酒店房间的乱象,夏平丝毫不以为意,或许负责清理房间的人员,面对这种场景见怪不怪了。胡怜馨也是从深圳回到BJ。她父亲依然很生气,但母亲倒是已经逐渐接受了现状。
她今天在家楼下,监督着保洁人员对房子进行深度清洁。
待保洁完成后,仔细检查了一番,确认没有问题,保洁人员这才收拾工具离开。
随后,胡怜馨又逐一检查了电视、沙发等家具上的防尘罩,确认无误后,走出房间。
小心翼翼地锁好门,还下意识地拉了拉,确保门已锁牢,这才转身走向电梯。
电梯缓缓上升,到达上一层后。
胡怜馨看着家门口的人影,忍不住轻声喊道:“回来了啊。”
夏平正准备输入密码,听到声音转头看去,脸上浮现出一抹笑意,问道:“你在楼下吗?”“刚刚保洁才弄完。”说着,胡怜馨朝夏平走去。
夏平顺势搂住她的肩膀,输入密码,两人一同走进家门。
平日里较为空闲,楼下马曼林房子经常需要做保洁,夏平将这个任务交给了她。
胡怜馨倒也十分乐意接受,觉得这能让自己的生活充实一些。
走进客厅,从冰箱里拿出一瓶水,胡怜馨递给夏平,随后在他身旁坐下。
“新闻我看了,好多都在说你。”胡怜馨歪着头,看向夏平说道。
夏平喝了口水,脸上露出疑惑的神情,问道:“什么新闻?”
胡怜馨接过他手中的水瓶,耐心解释道:“就是那个《一念关山》的发布会呀”
听到这个,夏平无奈地叹了口气,说道:“又有什么新闻,我都没接受采访。”
看着他一脸无奈的模样,胡怜馨伸出手环住他的脖子:“毕竟你现在可是有自己粉丝的名人啦。”说起这个,夏平不禁感到一阵无语。

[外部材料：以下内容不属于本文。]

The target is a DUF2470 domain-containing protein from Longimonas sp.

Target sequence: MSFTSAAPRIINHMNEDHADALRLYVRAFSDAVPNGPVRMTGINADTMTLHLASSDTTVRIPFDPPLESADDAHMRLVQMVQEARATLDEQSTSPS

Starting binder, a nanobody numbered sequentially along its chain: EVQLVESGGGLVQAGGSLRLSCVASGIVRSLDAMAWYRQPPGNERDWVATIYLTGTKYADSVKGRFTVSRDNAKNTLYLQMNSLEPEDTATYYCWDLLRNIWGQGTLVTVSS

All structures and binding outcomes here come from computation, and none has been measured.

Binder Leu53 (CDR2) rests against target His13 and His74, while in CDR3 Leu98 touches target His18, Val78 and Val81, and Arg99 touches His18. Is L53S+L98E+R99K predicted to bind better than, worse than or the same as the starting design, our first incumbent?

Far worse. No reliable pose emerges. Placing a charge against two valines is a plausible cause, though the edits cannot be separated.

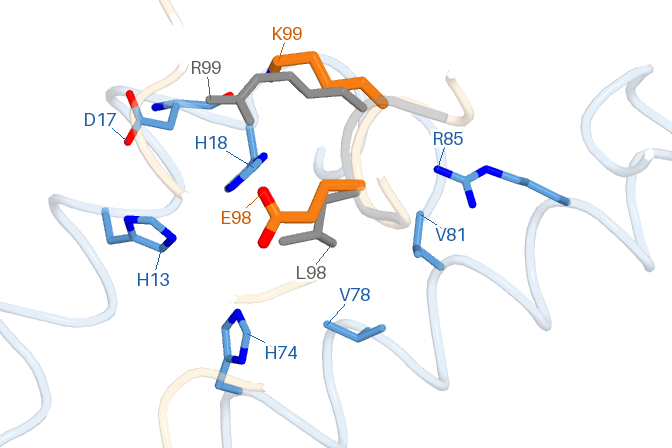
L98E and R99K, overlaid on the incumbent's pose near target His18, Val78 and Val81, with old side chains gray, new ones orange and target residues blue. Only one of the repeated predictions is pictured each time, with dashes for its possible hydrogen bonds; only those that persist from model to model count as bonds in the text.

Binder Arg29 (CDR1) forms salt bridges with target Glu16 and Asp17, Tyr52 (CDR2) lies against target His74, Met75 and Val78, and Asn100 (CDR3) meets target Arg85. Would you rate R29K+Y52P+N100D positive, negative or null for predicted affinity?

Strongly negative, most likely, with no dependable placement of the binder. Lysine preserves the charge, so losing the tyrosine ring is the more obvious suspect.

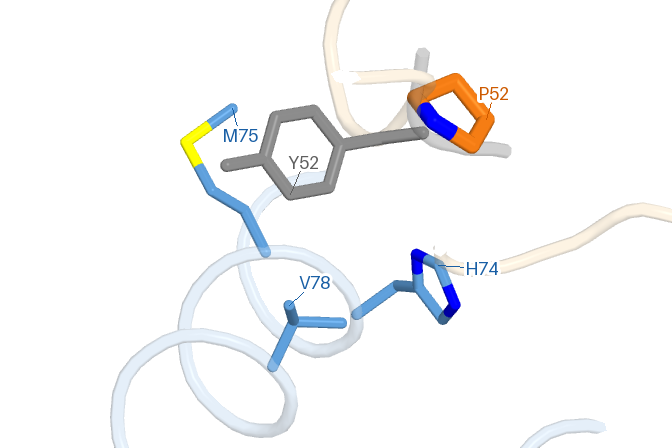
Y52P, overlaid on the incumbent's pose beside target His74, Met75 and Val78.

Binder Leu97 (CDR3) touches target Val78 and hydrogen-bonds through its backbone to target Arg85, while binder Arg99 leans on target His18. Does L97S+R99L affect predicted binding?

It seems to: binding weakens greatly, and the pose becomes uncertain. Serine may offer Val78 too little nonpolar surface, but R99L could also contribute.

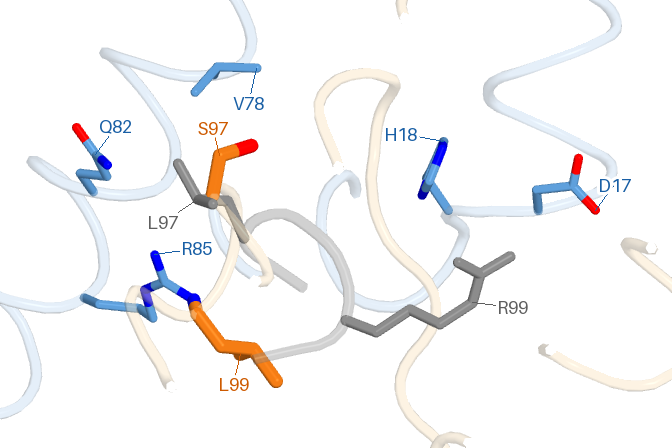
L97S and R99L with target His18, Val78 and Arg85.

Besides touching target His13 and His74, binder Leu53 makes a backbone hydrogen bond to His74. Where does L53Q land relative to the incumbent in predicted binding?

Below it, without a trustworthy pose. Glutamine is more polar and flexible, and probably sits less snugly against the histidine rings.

自己的身份公布后,也不知是谁给他建了个粉丝站,里面的人还不少。
甚至还有以他名字命名的贴吧,而贴吧里的内容,大多都是各种炫富帖。
轻拍了拍胡怜馨搭在自己胳膊上的手,夏平转移话题道:“你父母那边怎么说?”
胡怜馨的神情微微一滞,随后故作轻松地说道:“他们都接受了。”
这话夏平不相信,心中明白,事情或许没这么简单,但也没有多问。
只是反手将她搂得更紧,胡怜馨整个人依偎在他的怀里。